De hoedenfabriek van Diksmuide
In nivôse III (december 1794) deed de municipaliteit van Diksmuide in een rapport aangifte van de vijf fabrieken die er bestonden. Daar is de hoedenmakerij bij van P. Minne (Rijksarch. Brugge, Fr. Arch.' nr. 81).
Minne werkte voor de Franse inval met vier werklieden en twee leerjongens. In 1794 nog met vier werklieden. Hij was er dus in geslaagd zijn bedrijfje zonder grote schade in stand te kunnen houden. Hij was de tweede grootste werkgever van Diksmuide, na de pijpenfabriek van Van de Zande (acht werknemers).

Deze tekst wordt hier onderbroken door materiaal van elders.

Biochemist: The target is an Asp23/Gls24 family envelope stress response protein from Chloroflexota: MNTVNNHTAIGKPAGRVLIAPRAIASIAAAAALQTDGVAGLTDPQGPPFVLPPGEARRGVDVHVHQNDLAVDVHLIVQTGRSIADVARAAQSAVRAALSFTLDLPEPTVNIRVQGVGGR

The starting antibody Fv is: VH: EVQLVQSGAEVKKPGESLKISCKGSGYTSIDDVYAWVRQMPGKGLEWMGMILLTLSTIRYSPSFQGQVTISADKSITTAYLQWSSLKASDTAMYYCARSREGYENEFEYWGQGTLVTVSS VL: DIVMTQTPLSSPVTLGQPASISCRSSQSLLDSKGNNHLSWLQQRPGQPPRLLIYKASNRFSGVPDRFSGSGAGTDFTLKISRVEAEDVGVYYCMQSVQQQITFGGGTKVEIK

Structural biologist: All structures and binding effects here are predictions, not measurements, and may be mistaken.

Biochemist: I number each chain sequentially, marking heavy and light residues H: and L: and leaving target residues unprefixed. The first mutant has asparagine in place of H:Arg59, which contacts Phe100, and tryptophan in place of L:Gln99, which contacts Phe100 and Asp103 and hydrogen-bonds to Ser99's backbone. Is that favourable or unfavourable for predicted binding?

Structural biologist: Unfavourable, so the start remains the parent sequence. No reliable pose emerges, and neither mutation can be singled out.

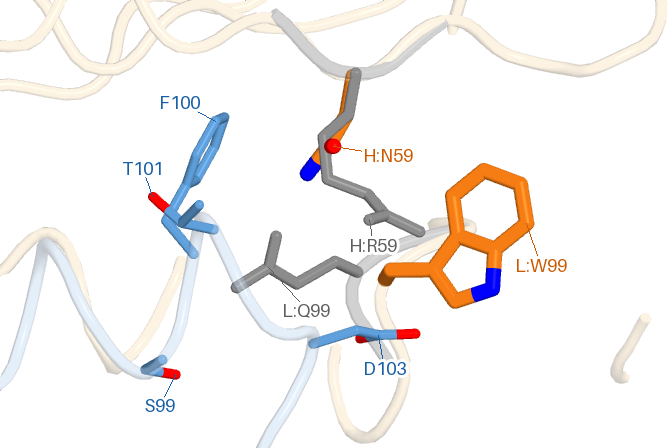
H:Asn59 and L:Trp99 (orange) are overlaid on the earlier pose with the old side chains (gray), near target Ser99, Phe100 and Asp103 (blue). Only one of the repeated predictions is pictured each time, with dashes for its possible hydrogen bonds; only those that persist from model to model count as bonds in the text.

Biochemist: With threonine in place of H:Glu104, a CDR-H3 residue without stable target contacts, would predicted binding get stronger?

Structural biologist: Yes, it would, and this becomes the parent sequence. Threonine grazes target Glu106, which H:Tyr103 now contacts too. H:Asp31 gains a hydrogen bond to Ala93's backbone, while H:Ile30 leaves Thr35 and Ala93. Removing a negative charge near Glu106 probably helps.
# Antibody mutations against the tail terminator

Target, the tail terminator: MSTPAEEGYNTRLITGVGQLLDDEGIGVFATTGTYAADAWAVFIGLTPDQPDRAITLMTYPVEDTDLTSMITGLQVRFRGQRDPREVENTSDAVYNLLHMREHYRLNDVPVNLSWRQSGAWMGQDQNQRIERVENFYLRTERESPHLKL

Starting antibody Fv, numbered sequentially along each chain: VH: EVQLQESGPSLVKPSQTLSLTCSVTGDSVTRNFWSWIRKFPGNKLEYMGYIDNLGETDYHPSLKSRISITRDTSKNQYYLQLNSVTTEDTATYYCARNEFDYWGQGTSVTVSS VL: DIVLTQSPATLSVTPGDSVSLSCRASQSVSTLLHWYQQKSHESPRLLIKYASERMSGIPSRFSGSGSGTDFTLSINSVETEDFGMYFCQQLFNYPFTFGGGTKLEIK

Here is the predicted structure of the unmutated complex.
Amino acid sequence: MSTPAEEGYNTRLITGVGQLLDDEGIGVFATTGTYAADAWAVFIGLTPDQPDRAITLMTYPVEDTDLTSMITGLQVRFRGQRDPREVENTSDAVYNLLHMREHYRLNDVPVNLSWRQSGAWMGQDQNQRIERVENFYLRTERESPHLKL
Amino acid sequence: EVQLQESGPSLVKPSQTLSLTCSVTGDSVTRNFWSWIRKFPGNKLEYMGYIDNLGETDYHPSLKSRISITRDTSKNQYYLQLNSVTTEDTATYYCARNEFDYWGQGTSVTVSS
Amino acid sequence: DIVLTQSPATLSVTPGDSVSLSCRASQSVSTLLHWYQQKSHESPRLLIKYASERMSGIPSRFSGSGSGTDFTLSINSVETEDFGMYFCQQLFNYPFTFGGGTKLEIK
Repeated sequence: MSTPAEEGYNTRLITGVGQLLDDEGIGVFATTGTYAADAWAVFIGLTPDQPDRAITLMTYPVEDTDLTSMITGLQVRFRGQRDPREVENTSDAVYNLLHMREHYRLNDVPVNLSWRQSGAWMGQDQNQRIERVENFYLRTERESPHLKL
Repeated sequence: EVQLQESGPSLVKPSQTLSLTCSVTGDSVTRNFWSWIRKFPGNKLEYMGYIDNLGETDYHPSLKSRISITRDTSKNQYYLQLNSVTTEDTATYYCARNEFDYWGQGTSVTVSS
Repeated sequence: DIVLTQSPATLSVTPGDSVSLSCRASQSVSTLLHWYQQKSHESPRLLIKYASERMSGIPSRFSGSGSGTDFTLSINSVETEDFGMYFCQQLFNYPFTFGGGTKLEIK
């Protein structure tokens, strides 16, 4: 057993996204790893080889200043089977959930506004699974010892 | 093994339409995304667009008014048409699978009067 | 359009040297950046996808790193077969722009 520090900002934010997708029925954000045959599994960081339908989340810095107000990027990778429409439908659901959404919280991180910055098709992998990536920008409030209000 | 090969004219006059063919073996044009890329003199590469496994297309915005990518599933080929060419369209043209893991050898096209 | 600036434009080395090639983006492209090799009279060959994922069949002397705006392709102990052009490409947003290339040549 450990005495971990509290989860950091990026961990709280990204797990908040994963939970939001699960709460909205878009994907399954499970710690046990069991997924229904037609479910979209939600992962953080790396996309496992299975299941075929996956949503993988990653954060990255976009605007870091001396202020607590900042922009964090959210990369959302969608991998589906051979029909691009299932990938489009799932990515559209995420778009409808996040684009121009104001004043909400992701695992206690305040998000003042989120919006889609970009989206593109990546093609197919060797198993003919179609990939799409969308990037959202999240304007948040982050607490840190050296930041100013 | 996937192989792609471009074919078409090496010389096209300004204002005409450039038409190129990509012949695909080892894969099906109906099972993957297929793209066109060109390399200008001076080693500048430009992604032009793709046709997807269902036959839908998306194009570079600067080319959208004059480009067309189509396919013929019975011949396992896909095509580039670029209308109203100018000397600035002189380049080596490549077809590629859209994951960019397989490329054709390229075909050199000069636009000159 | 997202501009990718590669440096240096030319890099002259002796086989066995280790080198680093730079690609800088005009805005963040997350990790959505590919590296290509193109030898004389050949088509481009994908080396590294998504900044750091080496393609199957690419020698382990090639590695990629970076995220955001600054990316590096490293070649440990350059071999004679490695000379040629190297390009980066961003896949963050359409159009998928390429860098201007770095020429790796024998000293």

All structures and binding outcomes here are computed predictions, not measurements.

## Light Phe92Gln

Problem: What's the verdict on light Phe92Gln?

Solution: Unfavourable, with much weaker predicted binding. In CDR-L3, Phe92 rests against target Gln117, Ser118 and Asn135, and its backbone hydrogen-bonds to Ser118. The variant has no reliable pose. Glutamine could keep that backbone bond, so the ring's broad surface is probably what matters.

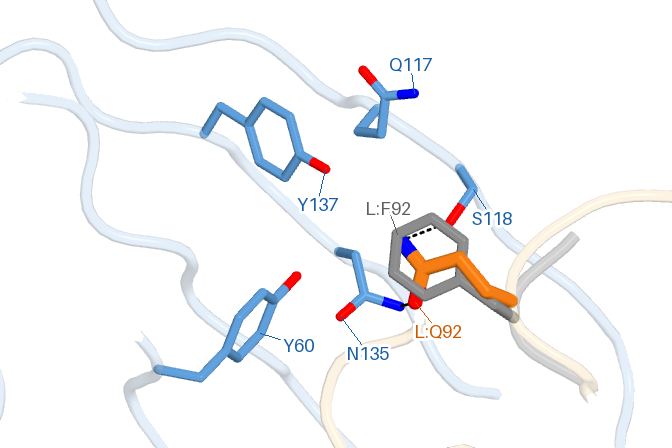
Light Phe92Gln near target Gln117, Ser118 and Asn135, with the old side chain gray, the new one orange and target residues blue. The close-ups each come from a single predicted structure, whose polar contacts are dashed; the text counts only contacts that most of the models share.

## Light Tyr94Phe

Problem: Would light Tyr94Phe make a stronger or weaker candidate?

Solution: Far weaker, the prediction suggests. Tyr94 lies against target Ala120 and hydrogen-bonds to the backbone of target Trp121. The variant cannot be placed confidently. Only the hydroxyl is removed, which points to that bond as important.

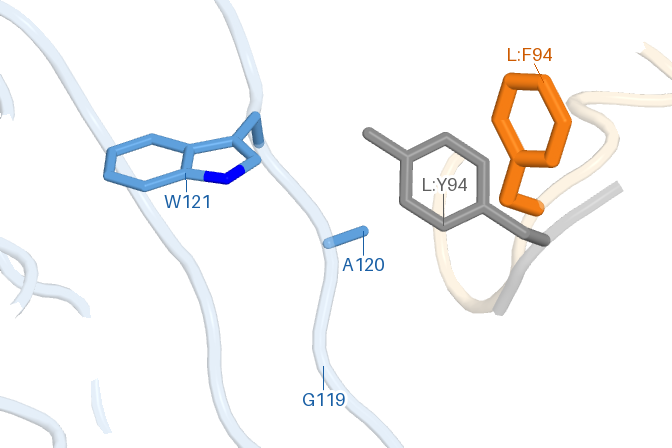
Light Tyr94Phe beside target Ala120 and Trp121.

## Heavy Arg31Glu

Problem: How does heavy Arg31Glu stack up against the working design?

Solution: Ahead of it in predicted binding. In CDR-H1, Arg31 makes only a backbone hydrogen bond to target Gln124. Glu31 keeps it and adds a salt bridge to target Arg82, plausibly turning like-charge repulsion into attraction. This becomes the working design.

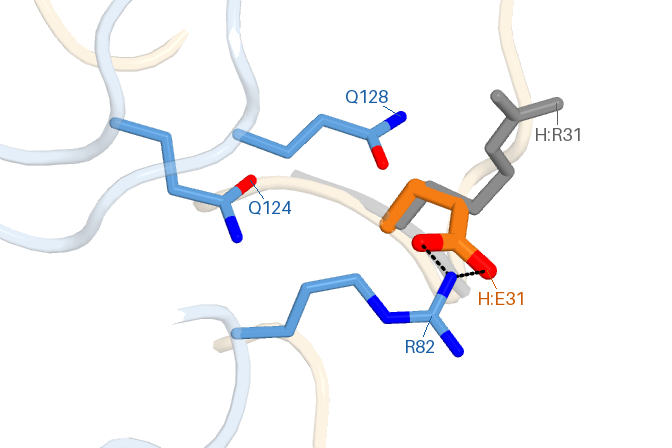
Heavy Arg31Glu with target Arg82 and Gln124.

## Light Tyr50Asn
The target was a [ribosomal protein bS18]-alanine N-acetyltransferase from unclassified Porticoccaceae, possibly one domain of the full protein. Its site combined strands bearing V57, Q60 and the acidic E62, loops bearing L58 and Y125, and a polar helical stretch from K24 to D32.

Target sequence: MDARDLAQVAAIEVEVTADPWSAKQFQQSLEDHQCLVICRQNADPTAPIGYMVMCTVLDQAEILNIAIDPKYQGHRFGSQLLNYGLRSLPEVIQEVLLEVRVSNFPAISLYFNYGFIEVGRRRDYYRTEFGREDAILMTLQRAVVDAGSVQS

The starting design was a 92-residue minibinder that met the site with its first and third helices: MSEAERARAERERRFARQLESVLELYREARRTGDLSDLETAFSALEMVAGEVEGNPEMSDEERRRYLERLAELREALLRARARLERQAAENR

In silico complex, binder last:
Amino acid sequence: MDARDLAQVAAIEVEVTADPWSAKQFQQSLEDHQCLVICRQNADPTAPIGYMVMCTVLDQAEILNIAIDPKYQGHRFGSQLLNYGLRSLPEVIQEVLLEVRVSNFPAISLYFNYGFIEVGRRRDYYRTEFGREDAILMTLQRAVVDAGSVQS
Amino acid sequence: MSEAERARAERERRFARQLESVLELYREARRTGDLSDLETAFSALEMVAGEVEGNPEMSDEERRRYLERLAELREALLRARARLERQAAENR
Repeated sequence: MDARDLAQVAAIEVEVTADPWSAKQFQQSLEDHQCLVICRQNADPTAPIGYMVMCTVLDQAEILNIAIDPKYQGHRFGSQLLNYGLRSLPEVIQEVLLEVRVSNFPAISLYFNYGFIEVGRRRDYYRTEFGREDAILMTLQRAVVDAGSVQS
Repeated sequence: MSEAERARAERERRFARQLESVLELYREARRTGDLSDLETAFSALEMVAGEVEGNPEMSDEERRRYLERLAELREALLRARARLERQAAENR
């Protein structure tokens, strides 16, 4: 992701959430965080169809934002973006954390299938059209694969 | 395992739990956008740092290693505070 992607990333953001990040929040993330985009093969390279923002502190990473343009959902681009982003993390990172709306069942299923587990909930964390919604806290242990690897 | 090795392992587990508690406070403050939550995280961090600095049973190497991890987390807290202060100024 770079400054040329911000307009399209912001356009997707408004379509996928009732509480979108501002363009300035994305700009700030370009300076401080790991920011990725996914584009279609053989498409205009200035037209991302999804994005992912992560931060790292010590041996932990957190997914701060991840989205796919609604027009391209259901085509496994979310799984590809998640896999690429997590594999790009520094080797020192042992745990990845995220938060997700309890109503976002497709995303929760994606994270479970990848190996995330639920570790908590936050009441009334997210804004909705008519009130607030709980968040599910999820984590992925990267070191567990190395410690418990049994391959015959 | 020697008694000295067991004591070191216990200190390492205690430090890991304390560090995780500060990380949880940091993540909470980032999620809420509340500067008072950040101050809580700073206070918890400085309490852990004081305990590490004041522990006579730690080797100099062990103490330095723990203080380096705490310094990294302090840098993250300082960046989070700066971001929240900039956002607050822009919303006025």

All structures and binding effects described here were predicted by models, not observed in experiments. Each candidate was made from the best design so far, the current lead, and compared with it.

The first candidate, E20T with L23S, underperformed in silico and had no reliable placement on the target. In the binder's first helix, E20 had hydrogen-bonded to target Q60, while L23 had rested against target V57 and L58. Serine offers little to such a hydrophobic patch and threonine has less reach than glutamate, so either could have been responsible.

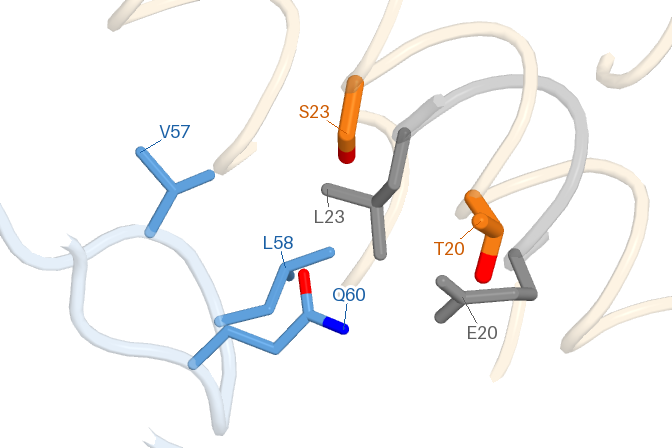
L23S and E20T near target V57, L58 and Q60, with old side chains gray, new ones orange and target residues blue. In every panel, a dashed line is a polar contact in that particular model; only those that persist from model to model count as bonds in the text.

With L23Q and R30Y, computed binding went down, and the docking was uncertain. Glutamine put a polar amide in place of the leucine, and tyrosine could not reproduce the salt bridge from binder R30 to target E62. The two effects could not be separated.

In zijn aangifte klaagt Minne vooral dat het groot gebrek aan grondstoffen zijn bedrijf hindert. Als we inderdaad zien welke eigenaardige, vreemde en verscheiden gamma de man al nodig had, dan kunnen we gemakkelijk begrijpen dat hij te klagen had van een vlotte bevoorrading.
Wij laten hieronder de matières premières volgen die Minne van doen had om zijn bedrijf zonder problemen te laten produceren: 4.000 peaux de Moscovie, 500 livres de poil de différent qualité, 70 hoet de charbon, 4 pièces de lith de vin, 1.000 livres de teintre différent qualité, 2 douzaines de cordes de Paris faites par des boyaux des moutons, lith du vin rouge, verd de gris, bois de campèche du Cobrouches, noix de galle, l'aine de chivongi (?), etc., etc.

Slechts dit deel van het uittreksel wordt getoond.